To make things worse, if available memory is low and your server is misconfigured to use swapping, Linux will start moving memory to disk (swapping), which is very I/O and CPU intensive. Servers should not have swapping enabled.
cat /proc/sys/vm/swappiness
will return you the level of swappiness configured in your system (goes from 0 to 100). You can modify it in a persistent way via /etc/sysctl.conf (requires restart) or in a volatile way using: sysctl vm.swappiness=10
Once you've established you have a memory leak, you need to get a core dump and download it for analysis. A way to do that can be found in this other Stackoverflow response: Tools to analyze core dump from Node.js
For connection leaks (you leaked a connection by not handling a request to completion), you would be having an increasing number of established connections to your server. You can check your established connections with netstat -a -p tcp | grep ESTABLISHED | wc -l can be used to count established connections.

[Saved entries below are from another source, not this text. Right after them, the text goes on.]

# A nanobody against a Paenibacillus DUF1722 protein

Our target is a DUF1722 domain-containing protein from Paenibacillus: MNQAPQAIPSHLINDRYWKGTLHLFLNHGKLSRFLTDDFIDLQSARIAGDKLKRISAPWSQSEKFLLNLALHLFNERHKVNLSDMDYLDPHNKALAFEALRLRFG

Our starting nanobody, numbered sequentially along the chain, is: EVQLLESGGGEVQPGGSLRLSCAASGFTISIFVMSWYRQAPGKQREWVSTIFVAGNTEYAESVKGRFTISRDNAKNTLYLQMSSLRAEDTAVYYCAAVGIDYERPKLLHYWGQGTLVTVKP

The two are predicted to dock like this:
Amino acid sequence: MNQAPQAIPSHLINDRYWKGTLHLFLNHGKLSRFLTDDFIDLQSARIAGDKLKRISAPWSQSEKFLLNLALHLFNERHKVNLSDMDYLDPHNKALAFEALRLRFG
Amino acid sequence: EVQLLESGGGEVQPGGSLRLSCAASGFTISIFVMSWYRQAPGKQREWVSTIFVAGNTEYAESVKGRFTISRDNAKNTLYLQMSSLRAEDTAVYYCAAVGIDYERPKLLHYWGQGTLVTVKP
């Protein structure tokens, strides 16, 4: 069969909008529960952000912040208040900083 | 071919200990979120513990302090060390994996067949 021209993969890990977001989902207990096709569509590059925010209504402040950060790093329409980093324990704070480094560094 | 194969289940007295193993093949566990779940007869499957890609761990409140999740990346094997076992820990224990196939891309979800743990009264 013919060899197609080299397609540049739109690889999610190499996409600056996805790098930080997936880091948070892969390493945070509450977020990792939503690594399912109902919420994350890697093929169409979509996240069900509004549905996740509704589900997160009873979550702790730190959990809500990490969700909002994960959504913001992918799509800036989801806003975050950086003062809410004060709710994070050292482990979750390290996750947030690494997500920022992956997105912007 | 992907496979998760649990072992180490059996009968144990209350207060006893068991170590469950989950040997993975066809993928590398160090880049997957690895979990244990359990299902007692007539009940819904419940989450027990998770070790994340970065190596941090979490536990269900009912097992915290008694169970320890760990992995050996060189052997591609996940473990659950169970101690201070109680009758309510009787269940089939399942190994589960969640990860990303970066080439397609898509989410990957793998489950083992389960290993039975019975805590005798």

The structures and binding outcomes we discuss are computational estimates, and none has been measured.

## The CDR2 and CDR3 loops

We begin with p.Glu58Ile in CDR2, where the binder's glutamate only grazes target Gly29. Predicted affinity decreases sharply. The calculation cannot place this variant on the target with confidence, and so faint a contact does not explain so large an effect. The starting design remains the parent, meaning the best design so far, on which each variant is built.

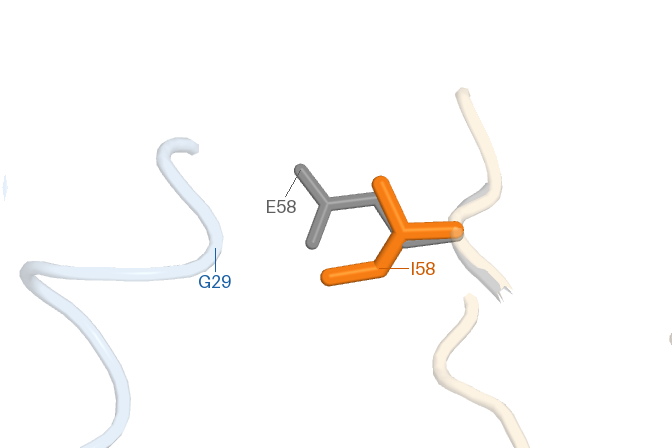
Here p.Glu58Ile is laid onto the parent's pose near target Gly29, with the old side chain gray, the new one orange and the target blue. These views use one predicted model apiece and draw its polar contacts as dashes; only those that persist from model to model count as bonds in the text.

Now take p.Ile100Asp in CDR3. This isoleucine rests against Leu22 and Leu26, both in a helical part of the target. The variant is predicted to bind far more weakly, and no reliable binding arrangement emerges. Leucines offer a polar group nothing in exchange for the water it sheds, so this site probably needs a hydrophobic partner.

Now, the event loop starvation is the worst problem. If you have short lived code node works very well. But if you do CPU intensive stuff and have a function that keeps the CPU busy for an excessive amount of time... like 50 ms (50 ms of solid, blocking, synchronous CPU time, not asynchronous code taking 50 ms), operations being handled by the event loop such as processing HTTP requests start falling behind and eventually timing out.
The way to find a CPU bottleneck is using a performance profiler. nodegrind/qcachegrind are my preferred profiling tools but others prefer flamegraphs and such. However it can be hard to run a profiler in production. Just take a development server and slam it with requests. aka: a load test. There are many tools for this.
Finally, another way to debug the problem is:
env NODE_DEBUG=tls,net node <...arguments for your app>
node has optional debug statements that are enabled through the NODE_DEBUG environment variable. Setting NODE_DEBUG to tls,net will make node emit debugging information for the tls and net modules... so basically everything being sent or received. If there's a timeout you will see where it's coming from.